**TASK DESCRIPTION:** Report every line below that carries the word "ring".

———

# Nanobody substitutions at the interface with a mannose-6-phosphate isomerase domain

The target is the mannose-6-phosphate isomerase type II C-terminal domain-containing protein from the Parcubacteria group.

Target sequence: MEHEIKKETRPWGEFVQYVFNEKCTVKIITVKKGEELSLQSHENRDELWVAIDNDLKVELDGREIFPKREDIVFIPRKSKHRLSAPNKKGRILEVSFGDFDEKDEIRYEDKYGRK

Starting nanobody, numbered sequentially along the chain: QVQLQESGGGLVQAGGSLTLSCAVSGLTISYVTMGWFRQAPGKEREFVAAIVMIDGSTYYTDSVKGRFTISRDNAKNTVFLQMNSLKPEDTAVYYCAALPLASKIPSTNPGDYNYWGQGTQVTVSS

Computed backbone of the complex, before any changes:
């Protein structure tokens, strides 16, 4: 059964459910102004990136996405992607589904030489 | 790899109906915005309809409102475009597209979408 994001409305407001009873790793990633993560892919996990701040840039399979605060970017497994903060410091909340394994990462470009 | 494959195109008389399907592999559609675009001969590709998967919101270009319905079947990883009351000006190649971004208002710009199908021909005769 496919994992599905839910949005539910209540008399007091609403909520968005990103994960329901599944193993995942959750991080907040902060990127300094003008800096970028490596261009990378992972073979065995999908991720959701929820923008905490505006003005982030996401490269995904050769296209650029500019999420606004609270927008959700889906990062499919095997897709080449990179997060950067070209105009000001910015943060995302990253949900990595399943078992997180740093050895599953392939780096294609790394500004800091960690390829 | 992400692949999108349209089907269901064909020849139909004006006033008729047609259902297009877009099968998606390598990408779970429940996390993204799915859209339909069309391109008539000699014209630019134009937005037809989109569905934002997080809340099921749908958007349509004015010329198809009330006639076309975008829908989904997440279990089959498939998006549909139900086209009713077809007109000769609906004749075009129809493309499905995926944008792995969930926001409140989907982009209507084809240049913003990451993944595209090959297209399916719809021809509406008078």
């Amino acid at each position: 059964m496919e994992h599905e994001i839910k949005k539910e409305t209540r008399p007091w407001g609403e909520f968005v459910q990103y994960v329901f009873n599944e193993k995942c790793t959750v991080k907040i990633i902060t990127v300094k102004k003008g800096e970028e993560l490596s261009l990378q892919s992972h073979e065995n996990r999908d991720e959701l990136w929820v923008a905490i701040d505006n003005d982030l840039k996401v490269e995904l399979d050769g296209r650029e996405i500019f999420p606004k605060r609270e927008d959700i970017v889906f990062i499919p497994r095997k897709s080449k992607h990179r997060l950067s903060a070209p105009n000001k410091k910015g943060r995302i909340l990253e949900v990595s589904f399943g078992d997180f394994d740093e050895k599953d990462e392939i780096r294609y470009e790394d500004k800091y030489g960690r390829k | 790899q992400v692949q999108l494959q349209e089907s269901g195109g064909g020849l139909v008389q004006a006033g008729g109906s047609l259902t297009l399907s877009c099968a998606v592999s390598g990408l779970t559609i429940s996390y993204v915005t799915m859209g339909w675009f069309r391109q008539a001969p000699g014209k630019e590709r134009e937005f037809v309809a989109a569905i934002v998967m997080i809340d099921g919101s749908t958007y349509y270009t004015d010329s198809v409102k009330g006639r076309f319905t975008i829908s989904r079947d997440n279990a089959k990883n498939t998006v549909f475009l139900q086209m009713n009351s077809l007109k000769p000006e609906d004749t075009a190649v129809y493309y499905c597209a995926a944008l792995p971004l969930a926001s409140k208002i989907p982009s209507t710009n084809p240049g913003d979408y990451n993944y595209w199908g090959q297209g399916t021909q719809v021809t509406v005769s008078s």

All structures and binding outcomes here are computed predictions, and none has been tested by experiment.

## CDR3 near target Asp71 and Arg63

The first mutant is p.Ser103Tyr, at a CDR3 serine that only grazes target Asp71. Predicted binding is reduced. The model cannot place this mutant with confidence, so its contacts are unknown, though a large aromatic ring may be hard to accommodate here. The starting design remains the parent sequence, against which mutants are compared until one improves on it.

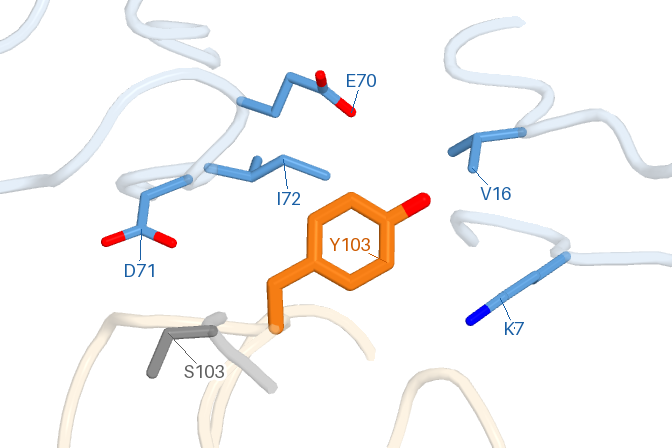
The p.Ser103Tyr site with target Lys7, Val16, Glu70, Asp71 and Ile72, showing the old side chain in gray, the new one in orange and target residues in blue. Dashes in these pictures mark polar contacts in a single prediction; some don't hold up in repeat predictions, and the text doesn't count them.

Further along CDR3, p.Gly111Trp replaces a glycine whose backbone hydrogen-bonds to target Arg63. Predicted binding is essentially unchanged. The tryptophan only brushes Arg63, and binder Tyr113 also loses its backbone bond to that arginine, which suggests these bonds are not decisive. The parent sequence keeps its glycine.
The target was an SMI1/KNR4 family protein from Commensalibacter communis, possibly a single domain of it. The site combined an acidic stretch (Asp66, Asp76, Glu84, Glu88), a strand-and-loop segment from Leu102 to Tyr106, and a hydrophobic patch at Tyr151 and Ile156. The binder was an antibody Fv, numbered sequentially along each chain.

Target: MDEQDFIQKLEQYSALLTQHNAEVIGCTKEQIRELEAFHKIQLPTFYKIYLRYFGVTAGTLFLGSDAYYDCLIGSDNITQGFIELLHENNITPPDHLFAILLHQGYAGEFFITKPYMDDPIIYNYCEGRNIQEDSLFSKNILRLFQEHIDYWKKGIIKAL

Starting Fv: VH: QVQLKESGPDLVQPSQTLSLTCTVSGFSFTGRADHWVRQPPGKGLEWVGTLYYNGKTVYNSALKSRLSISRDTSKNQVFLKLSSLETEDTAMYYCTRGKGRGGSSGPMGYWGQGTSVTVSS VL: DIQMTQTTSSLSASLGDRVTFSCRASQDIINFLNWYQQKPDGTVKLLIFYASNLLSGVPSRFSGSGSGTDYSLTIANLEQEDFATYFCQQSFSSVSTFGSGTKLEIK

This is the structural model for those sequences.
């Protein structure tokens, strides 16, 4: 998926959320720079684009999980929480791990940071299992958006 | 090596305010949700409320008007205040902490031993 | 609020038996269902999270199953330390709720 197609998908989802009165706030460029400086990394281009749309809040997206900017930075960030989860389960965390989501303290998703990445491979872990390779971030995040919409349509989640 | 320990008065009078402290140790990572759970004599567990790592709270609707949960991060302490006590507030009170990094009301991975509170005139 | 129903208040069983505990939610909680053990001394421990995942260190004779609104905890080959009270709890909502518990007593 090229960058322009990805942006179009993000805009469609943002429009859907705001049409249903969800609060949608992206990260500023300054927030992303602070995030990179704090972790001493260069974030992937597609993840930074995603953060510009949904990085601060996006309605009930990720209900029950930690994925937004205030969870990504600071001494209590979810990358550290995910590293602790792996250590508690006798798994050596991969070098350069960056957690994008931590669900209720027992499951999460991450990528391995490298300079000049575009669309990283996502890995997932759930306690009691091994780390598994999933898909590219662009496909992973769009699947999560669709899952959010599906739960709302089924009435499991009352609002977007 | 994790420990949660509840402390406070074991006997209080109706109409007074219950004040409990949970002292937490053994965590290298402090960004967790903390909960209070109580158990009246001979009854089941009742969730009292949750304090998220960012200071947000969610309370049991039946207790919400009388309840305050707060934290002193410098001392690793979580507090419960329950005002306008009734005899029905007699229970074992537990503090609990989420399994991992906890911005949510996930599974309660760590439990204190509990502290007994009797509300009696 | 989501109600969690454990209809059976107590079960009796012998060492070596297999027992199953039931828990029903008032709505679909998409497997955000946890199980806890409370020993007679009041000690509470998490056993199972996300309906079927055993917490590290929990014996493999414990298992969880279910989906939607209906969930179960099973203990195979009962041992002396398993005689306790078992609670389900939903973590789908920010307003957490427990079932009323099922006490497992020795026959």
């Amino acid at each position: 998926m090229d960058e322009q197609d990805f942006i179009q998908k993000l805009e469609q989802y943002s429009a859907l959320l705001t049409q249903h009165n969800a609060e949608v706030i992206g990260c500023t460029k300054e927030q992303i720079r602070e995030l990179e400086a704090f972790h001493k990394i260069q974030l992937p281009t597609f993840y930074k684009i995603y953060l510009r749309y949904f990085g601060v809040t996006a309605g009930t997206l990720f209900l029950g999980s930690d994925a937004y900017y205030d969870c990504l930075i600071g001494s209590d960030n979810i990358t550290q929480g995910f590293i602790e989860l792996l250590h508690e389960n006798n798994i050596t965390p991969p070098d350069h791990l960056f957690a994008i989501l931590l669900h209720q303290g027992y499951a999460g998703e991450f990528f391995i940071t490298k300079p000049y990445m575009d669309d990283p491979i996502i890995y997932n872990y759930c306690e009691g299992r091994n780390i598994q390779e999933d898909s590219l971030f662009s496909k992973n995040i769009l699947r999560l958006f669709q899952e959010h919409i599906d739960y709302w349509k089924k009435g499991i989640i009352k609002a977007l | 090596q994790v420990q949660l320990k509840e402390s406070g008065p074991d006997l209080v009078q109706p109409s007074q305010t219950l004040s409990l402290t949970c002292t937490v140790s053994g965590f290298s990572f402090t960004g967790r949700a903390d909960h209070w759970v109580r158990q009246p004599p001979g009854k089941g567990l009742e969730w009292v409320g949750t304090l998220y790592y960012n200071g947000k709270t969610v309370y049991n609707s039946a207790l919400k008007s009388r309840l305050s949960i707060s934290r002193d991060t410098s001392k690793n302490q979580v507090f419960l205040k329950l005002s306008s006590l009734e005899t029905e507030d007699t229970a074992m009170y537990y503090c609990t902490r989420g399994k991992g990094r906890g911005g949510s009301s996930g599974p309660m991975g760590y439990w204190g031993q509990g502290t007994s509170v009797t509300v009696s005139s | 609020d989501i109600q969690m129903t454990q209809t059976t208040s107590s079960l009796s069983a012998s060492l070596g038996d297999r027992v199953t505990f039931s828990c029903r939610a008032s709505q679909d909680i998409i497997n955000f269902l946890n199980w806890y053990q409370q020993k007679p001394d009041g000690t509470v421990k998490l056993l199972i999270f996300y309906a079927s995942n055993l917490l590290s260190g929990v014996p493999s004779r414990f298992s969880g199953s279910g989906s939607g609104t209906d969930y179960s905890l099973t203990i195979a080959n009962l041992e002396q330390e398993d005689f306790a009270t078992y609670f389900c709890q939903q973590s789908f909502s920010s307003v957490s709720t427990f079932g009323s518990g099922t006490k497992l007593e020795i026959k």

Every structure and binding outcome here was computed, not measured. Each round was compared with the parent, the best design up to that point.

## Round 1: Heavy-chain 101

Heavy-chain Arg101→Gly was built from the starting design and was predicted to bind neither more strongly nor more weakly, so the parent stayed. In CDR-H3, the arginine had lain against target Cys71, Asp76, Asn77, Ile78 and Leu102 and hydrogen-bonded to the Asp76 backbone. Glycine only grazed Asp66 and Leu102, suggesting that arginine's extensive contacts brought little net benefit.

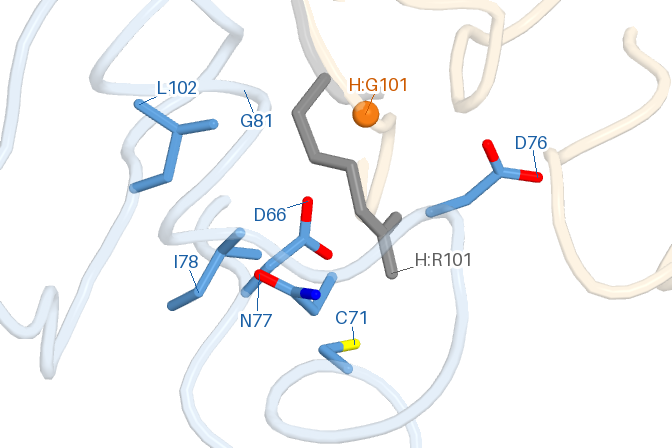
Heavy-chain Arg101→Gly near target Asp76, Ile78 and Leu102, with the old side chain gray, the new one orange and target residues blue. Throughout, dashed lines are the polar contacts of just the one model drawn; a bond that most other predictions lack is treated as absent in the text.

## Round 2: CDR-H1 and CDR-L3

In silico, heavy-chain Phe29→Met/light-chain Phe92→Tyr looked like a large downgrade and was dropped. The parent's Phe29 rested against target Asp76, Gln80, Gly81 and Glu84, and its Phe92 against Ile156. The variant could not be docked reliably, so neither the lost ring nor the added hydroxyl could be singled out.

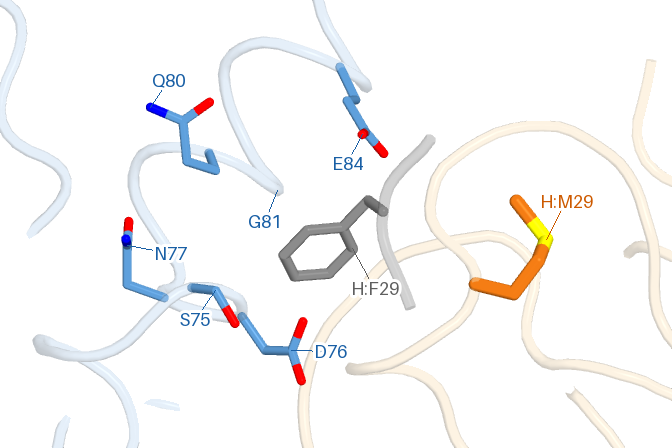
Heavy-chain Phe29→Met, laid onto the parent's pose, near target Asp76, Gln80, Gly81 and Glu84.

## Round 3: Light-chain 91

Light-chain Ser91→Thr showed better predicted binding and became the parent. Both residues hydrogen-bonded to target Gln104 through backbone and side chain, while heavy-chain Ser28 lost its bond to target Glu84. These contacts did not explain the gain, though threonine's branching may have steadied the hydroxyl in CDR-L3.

———

**RESULT OF THIS TASK:**
The first mutant is p.Ser103Tyr, at a CDR3 serine that only grazes target Asp71. Predicted binding is reduced. The model cannot place this mutant with confidence, so its contacts are unknown, though a large aromatic ring may be hard to accommodate here. The starting design remains the parent sequence, against which mutants are compared until one improves on it.
In silico, heavy-chain Phe29→Met/light-chain Phe92→Tyr looked like a large downgrade and was dropped. The parent's Phe29 rested against target Asp76, Gln80, Gly81 and Glu84, and its Phe92 against Ile156. The variant could not be docked reliably, so neither the lost ring nor the added hydroxyl could be singled out.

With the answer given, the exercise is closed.